(Supplied data begins)

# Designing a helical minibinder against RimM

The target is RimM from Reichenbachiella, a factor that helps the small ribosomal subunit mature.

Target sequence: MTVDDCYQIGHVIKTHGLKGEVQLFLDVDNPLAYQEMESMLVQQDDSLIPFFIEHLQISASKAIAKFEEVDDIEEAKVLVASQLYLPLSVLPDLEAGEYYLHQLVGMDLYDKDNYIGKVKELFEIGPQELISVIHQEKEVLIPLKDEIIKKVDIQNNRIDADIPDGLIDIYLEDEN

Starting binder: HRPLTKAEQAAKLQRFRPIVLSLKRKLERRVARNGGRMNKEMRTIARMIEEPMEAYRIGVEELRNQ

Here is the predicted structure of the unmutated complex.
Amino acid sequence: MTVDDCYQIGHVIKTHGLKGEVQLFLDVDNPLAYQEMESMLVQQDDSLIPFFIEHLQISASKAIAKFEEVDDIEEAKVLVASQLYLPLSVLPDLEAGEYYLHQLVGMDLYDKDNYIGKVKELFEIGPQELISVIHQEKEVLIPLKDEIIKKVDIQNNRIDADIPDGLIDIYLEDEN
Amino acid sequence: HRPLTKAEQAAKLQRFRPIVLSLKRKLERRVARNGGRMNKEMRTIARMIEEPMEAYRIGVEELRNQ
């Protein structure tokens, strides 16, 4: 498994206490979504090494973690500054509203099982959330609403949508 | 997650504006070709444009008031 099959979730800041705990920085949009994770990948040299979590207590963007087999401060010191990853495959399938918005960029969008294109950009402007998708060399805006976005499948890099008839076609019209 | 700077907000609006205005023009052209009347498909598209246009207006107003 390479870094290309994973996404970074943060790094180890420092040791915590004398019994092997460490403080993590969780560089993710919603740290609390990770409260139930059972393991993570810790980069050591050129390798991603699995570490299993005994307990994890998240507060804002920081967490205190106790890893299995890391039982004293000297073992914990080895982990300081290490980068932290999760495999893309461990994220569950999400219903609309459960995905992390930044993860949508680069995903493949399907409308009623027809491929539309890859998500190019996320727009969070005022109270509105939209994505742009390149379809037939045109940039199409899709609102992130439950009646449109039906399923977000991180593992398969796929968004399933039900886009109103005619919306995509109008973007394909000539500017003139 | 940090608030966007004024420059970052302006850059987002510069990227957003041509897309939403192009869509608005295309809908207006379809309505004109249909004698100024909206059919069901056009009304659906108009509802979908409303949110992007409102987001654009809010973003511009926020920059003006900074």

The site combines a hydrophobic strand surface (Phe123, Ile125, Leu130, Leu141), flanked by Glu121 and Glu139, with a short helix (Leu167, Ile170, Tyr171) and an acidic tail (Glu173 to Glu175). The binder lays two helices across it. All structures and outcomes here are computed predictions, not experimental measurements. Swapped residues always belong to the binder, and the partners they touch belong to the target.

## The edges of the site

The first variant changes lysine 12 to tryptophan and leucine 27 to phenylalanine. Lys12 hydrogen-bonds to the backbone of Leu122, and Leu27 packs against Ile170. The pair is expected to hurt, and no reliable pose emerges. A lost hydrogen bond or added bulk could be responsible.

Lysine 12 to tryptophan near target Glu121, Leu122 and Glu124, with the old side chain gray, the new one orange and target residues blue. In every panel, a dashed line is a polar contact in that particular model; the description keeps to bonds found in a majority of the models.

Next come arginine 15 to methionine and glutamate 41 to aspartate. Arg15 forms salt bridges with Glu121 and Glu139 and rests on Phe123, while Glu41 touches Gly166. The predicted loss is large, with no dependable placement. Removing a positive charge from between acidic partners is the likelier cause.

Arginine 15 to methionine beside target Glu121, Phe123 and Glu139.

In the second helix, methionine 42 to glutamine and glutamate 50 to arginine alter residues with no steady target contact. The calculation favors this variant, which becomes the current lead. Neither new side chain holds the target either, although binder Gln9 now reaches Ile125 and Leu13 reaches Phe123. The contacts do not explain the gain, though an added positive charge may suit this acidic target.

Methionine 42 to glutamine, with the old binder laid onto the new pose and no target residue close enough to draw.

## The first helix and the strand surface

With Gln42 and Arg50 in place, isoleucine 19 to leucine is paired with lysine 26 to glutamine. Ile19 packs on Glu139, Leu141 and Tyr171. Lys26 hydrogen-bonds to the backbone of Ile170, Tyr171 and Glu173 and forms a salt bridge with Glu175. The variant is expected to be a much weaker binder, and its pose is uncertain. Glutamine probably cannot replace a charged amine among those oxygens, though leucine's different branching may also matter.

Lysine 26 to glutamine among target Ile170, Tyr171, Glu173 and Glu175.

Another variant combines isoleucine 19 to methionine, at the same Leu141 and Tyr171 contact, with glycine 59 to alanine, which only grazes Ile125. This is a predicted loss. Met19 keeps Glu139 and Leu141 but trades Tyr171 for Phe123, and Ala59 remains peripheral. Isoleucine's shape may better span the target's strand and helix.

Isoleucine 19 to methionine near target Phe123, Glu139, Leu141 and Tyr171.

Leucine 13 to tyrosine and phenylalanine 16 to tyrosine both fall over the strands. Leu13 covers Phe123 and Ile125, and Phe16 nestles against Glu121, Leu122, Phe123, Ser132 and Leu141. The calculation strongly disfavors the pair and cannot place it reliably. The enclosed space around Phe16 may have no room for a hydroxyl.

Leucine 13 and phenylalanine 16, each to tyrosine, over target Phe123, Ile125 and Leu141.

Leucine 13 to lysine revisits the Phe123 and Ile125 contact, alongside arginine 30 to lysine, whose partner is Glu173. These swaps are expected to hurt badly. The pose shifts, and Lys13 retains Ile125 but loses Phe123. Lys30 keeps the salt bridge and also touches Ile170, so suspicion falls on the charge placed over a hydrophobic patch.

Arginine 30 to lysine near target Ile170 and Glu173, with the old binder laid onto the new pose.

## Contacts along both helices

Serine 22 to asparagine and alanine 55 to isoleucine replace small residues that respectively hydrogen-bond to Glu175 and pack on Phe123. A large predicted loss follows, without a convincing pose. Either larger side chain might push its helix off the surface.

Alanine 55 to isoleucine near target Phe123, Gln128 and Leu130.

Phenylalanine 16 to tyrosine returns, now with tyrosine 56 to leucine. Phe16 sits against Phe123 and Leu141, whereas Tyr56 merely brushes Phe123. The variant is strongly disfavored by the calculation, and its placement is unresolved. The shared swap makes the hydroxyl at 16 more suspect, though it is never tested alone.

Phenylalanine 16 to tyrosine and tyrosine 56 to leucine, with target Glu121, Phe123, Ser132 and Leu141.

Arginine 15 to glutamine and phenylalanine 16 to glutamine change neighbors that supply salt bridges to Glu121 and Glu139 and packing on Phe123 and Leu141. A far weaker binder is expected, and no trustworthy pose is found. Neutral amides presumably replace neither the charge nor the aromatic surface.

(Supplied data ends)

From the first line to the last, reproduce the data above exactly.

# Designing a helical minibinder against RimM

The target is RimM from Reichenbachiella, a factor that helps the small ribosomal subunit mature.

Target sequence: MTVDDCYQIGHVIKTHGLKGEVQLFLDVDNPLAYQEMESMLVQQDDSLIPFFIEHLQISASKAIAKFEEVDDIEEAKVLVASQLYLPLSVLPDLEAGEYYLHQLVGMDLYDKDNYIGKVKELFEIGPQELISVIHQEKEVLIPLKDEIIKKVDIQNNRIDADIPDGLIDIYLEDEN

Starting binder: HRPLTKAEQAAKLQRFRPIVLSLKRKLERRVARNGGRMNKEMRTIARMIEEPMEAYRIGVEELRNQ

Here is the predicted structure of the unmutated complex.
Amino acid sequence: MTVDDCYQIGHVIKTHGLKGEVQLFLDVDNPLAYQEMESMLVQQDDSLIPFFIEHLQISASKAIAKFEEVDDIEEAKVLVASQLYLPLSVLPDLEAGEYYLHQLVGMDLYDKDNYIGKVKELFEIGPQELISVIHQEKEVLIPLKDEIIKKVDIQNNRIDADIPDGLIDIYLEDEN
Amino acid sequence: HRPLTKAEQAAKLQRFRPIVLSLKRKLERRVARNGGRMNKEMRTIARMIEEPMEAYRIGVEELRNQ
């Protein structure tokens, strides 16, 4: 498994206490979504090494973690500054509203099982959330609403949508 | 997650504006070709444009008031 099959979730800041705990920085949009994770990948040299979590207590963007087999401060010191990853495959399938918005960029969008294109950009402007998708060399805006976005499948890099008839076609019209 | 700077907000609006205005023009052209009347498909598209246009207006107003 390479870094290309994973996404970074943060790094180890420092040791915590004398019994092997460490403080993590969780560089993710919603740290609390990770409260139930059972393991993570810790980069050591050129390798991603699995570490299993005994307990994890998240507060804002920081967490205190106790890893299995890391039982004293000297073992914990080895982990300081290490980068932290999760495999893309461990994220569950999400219903609309459960995905992390930044993860949508680069995903493949399907409308009623027809491929539309890859998500190019996320727009969070005022109270509105939209994505742009390149379809037939045109940039199409899709609102992130439950009646449109039906399923977000991180593992398969796929968004399933039900886009109103005619919306995509109008973007394909000539500017003139 | 940090608030966007004024420059970052302006850059987002510069990227957003041509897309939403192009869509608005295309809908207006379809309505004109249909004698100024909206059919069901056009009304659906108009509802979908409303949110992007409102987001654009809010973003511009926020920059003006900074």

The site combines a hydrophobic strand surface (Phe123, Ile125, Leu130, Leu141), flanked by Glu121 and Glu139, with a short helix (Leu167, Ile170, Tyr171) and an acidic tail (Glu173 to Glu175). The binder lays two helices across it. All structures and outcomes here are computed predictions, not experimental measurements. Swapped residues always belong to the binder, and the partners they touch belong to the target.

## The edges of the site

The first variant changes lysine 12 to tryptophan and leucine 27 to phenylalanine. Lys12 hydrogen-bonds to the backbone of Leu122, and Leu27 packs against Ile170. The pair is expected to hurt, and no reliable pose emerges. A lost hydrogen bond or added bulk could be responsible.

Lysine 12 to tryptophan near target Glu121, Leu122 and Glu124, with the old side chain gray, the new one orange and target residues blue. In every panel, a dashed line is a polar contact in that particular model; the description keeps to bonds found in a majority of the models.

Next come arginine 15 to methionine and glutamate 41 to aspartate. Arg15 forms salt bridges with Glu121 and Glu139 and rests on Phe123, while Glu41 touches Gly166. The predicted loss is large, with no dependable placement. Removing a positive charge from between acidic partners is the likelier cause.

Arginine 15 to methionine beside target Glu121, Phe123 and Glu139.

In the second helix, methionine 42 to glutamine and glutamate 50 to arginine alter residues with no steady target contact. The calculation favors this variant, which becomes the current lead. Neither new side chain holds the target either, although binder Gln9 now reaches Ile125 and Leu13 reaches Phe123. The contacts do not explain the gain, though an added positive charge may suit this acidic target.

Methionine 42 to glutamine, with the old binder laid onto the new pose and no target residue close enough to draw.

## The first helix and the strand surface

With Gln42 and Arg50 in place, isoleucine 19 to leucine is paired with lysine 26 to glutamine. Ile19 packs on Glu139, Leu141 and Tyr171. Lys26 hydrogen-bonds to the backbone of Ile170, Tyr171 and Glu173 and forms a salt bridge with Glu175. The variant is expected to be a much weaker binder, and its pose is uncertain. Glutamine probably cannot replace a charged amine among those oxygens, though leucine's different branching may also matter.

Lysine 26 to glutamine among target Ile170, Tyr171, Glu173 and Glu175.

Another variant combines isoleucine 19 to methionine, at the same Leu141 and Tyr171 contact, with glycine 59 to alanine, which only grazes Ile125. This is a predicted loss. Met19 keeps Glu139 and Leu141 but trades Tyr171 for Phe123, and Ala59 remains peripheral. Isoleucine's shape may better span the target's strand and helix.

Isoleucine 19 to methionine near target Phe123, Glu139, Leu141 and Tyr171.

Leucine 13 to tyrosine and phenylalanine 16 to tyrosine both fall over the strands. Leu13 covers Phe123 and Ile125, and Phe16 nestles against Glu121, Leu122, Phe123, Ser132 and Leu141. The calculation strongly disfavors the pair and cannot place it reliably. The enclosed space around Phe16 may have no room for a hydroxyl.

Leucine 13 and phenylalanine 16, each to tyrosine, over target Phe123, Ile125 and Leu141.

Leucine 13 to lysine revisits the Phe123 and Ile125 contact, alongside arginine 30 to lysine, whose partner is Glu173. These swaps are expected to hurt badly. The pose shifts, and Lys13 retains Ile125 but loses Phe123. Lys30 keeps the salt bridge and also touches Ile170, so suspicion falls on the charge placed over a hydrophobic patch.

Arginine 30 to lysine near target Ile170 and Glu173, with the old binder laid onto the new pose.

## Contacts along both helices

Serine 22 to asparagine and alanine 55 to isoleucine replace small residues that respectively hydrogen-bond to Glu175 and pack on Phe123. A large predicted loss follows, without a convincing pose. Either larger side chain might push its helix off the surface.

Alanine 55 to isoleucine near target Phe123, Gln128 and Leu130.

Phenylalanine 16 to tyrosine returns, now with tyrosine 56 to leucine. Phe16 sits against Phe123 and Leu141, whereas Tyr56 merely brushes Phe123. The variant is strongly disfavored by the calculation, and its placement is unresolved. The shared swap makes the hydroxyl at 16 more suspect, though it is never tested alone.

Phenylalanine 16 to tyrosine and tyrosine 56 to leucine, with target Glu121, Phe123, Ser132 and Leu141.

Arginine 15 to glutamine and phenylalanine 16 to glutamine change neighbors that supply salt bridges to Glu121 and Glu139 and packing on Phe123 and Leu141. A far weaker binder is expected, and no trustworthy pose is found. Neutral amides presumably replace neither the charge nor the aromatic surface.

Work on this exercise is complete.